Treatment. In the case reports reviewed, 24 patients ranging between 36 and 80 years of age were identified6,10,14-27. The treatment used in those cases were surgery followed by radiotherapy in 11 patients6,10,11,17,20-22,26,27; surgery plus chemotherapy and radiotherapy in 6 cases12,14,16,21,23; surgery plus chemotherapy in 2 cases21,22; surgery alone in 3 cases15,18,24; and radiotherapy in 2 cases19,25. Kimyon Comert et al. conducted a review of case series and case reports, rated as low quality by Amstar (only one database included, no removal of duplicate data, and no consideration of the risk of bias). It included 81 subjects with carcinosarcoma and reported that in patients with advanced disease, the authors recommend cytoreduction surgery to remove all macroscopic disease14. Kadota23 and Laterza22 report on the use of radiotherapy because they consider that it can reduce locoregional recurrences. In a narrative review on the treatment of carcinosarcoma of the uterine corpus, Menczer presents several combined chemotherapy regimens that are affective as adjuvant treatment, such as cisplatin/ifosfamide, ifosfamide/placlitaxel and paclitaxel/carboplatin13; however, it is worth restating that it is not clear whether cervical carcinosarcoma is the same as uterine CS, and this management might not be appropriate for cervical neoplasia.
Prognosis.
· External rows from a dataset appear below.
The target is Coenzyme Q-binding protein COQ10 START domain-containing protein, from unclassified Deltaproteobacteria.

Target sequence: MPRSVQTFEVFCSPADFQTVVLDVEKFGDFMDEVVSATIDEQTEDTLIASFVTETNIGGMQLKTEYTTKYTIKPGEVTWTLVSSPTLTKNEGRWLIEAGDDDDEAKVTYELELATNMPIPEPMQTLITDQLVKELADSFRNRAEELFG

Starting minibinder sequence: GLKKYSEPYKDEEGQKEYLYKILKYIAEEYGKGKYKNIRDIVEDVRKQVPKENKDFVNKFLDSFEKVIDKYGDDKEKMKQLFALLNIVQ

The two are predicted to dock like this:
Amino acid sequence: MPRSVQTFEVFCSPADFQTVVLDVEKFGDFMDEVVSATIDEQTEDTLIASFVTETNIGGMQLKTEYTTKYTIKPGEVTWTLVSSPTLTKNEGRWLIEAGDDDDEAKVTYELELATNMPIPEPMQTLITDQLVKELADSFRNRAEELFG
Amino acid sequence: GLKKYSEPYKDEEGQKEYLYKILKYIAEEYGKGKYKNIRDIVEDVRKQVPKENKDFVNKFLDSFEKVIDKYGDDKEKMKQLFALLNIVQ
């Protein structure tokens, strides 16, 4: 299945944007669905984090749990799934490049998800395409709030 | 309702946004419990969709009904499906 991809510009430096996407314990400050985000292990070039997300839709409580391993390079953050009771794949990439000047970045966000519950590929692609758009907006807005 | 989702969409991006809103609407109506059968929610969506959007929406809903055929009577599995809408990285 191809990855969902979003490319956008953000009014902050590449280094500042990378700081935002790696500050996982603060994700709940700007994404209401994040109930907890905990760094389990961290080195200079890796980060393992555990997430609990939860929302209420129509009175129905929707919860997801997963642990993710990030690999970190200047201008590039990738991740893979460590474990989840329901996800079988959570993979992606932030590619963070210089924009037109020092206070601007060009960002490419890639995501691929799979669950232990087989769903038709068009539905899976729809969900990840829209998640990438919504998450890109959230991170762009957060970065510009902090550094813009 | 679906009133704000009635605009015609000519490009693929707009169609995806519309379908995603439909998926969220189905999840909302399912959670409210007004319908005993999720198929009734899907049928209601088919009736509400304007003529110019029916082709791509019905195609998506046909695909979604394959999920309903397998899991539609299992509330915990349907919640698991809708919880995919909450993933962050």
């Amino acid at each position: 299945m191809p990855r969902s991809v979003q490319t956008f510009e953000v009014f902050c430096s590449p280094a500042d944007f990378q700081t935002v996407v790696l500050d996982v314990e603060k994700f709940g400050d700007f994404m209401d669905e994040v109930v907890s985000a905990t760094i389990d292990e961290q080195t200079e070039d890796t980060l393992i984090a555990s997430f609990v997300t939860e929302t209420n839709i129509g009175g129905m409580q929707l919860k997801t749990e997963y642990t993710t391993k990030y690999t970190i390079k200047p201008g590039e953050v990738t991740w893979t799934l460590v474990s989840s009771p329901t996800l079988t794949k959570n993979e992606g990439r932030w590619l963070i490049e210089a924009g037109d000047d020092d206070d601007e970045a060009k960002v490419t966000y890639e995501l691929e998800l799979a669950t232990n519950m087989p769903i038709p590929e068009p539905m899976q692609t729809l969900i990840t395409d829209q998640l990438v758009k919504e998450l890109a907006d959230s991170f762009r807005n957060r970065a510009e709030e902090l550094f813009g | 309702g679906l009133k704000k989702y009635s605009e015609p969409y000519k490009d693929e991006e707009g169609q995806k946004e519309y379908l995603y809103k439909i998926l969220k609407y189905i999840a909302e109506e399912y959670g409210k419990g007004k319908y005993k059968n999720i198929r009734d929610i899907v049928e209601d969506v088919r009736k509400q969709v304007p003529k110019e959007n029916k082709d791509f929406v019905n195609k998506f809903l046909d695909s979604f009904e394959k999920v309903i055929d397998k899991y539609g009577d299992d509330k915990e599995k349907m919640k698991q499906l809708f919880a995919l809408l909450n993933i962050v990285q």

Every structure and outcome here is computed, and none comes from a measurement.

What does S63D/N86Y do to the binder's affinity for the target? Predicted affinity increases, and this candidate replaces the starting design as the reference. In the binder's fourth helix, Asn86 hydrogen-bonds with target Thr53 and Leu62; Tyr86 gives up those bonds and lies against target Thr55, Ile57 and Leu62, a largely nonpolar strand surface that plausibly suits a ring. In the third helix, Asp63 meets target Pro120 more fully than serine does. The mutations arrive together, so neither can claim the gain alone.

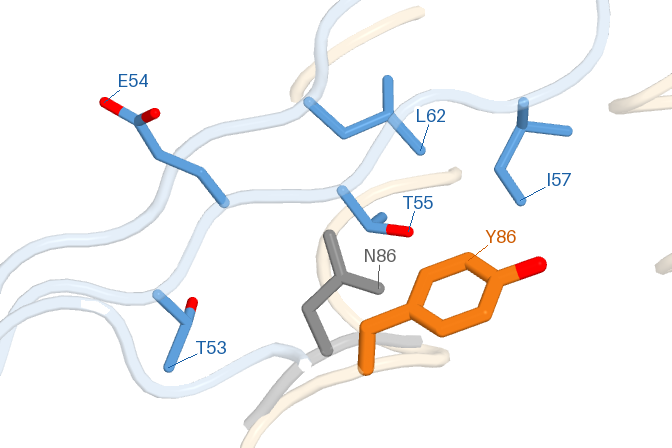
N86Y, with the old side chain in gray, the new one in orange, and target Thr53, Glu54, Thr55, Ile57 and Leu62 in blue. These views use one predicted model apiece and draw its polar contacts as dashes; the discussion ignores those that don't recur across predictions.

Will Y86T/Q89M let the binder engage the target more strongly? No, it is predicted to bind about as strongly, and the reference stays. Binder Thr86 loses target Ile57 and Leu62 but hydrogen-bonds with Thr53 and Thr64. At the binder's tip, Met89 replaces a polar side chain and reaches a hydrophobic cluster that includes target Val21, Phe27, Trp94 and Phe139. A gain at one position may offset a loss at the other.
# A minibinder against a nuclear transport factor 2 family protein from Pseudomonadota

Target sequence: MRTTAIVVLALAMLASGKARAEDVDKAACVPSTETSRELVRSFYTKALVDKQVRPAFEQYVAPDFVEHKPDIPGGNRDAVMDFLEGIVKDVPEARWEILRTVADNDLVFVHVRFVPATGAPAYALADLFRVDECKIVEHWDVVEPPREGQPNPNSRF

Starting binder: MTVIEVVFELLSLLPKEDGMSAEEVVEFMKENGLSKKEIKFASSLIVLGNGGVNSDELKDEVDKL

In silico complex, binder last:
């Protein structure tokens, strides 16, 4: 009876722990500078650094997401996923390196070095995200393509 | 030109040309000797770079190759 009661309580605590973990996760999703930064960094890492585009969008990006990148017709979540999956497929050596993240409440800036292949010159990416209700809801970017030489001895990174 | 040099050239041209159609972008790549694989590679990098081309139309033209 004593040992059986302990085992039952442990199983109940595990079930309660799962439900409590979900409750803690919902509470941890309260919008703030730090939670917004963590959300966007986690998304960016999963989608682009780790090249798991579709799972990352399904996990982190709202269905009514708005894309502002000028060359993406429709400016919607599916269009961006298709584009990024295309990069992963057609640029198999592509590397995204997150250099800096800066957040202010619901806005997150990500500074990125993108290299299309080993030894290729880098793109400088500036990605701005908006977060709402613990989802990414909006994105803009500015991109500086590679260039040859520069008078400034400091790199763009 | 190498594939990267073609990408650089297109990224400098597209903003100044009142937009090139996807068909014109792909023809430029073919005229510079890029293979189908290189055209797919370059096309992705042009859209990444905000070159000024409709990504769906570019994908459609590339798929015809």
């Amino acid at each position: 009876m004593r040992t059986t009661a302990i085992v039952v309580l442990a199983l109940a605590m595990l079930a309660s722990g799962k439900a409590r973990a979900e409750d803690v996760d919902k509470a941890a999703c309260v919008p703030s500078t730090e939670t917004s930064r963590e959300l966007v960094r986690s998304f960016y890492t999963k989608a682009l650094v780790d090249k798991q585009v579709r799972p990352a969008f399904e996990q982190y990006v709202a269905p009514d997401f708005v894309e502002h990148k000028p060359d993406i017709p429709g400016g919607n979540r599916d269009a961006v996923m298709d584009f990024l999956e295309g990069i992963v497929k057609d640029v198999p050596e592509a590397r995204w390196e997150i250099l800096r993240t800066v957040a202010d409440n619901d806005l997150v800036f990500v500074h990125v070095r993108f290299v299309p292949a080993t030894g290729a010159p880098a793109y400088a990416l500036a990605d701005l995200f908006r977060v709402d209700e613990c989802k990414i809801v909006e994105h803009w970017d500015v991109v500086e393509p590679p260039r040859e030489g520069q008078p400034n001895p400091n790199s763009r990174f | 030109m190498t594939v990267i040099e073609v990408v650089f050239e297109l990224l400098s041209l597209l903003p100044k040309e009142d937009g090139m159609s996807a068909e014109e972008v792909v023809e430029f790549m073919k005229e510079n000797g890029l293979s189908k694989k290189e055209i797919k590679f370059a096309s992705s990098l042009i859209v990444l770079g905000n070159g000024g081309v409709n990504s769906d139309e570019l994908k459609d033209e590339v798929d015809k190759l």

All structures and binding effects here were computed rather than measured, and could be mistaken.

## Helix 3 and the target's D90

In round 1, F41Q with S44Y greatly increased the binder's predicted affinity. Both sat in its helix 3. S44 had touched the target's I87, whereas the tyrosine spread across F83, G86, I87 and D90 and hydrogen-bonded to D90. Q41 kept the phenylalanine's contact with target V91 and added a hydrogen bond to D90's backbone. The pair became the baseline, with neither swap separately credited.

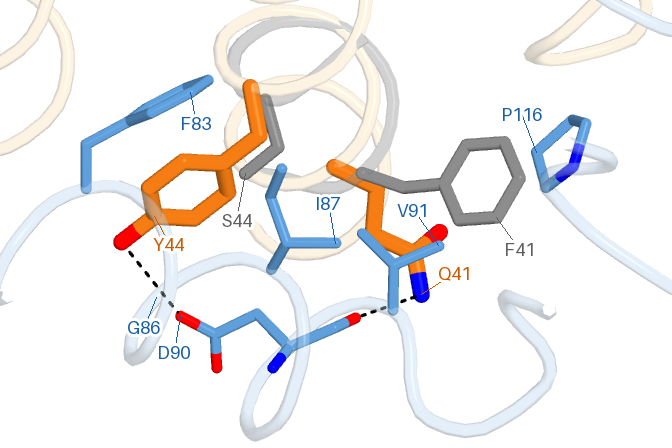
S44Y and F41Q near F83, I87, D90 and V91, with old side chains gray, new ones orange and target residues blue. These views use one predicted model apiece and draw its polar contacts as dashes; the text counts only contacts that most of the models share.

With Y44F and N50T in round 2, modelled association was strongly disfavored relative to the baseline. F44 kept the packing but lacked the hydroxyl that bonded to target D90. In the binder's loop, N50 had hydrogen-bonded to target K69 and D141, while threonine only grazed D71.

Survival in women with cervical sarcoma is lower than in women with squamous cell carcinoma or adenocarcinoma, compared by stages.
In patients with stage IB tumours, 5-year survival is only 67%7. It has been found that, in average, 2-year survival is 50%, although it varies depending on stage, age and cell differentiation3. Surgery followed by adjuvant radiotherapy, with or without chemotherapy, is associated with improved disease free survival and overall survival14. The studies included in this review found that survival varied between 4 weeks and 10 years. However, survival in the majority of cases was less than three years (Table 1). Pathological factors associated with survival and disease recurrence include depth of myometrial invasion, lymph node involvement, adnexal and serosal extension, positive tumour cityology, and residual tumour volume13,28,29.
CONCLUSION
Cervical carcinosarcoma is an infrequent entity whose most common clinical manifestation is genital bleeding accompanied by a pelvic mass. Surgery, radiotherapy and chemotherapy are among the therapeutic options for the treatment of this disease condition. However, regardless of the treatment provided, survival and freedom of disease appear to be short. Studies of high methodological quality are needed in order to assess the safety and effectiveness of the different interventions for the therapeutic approach to this disease.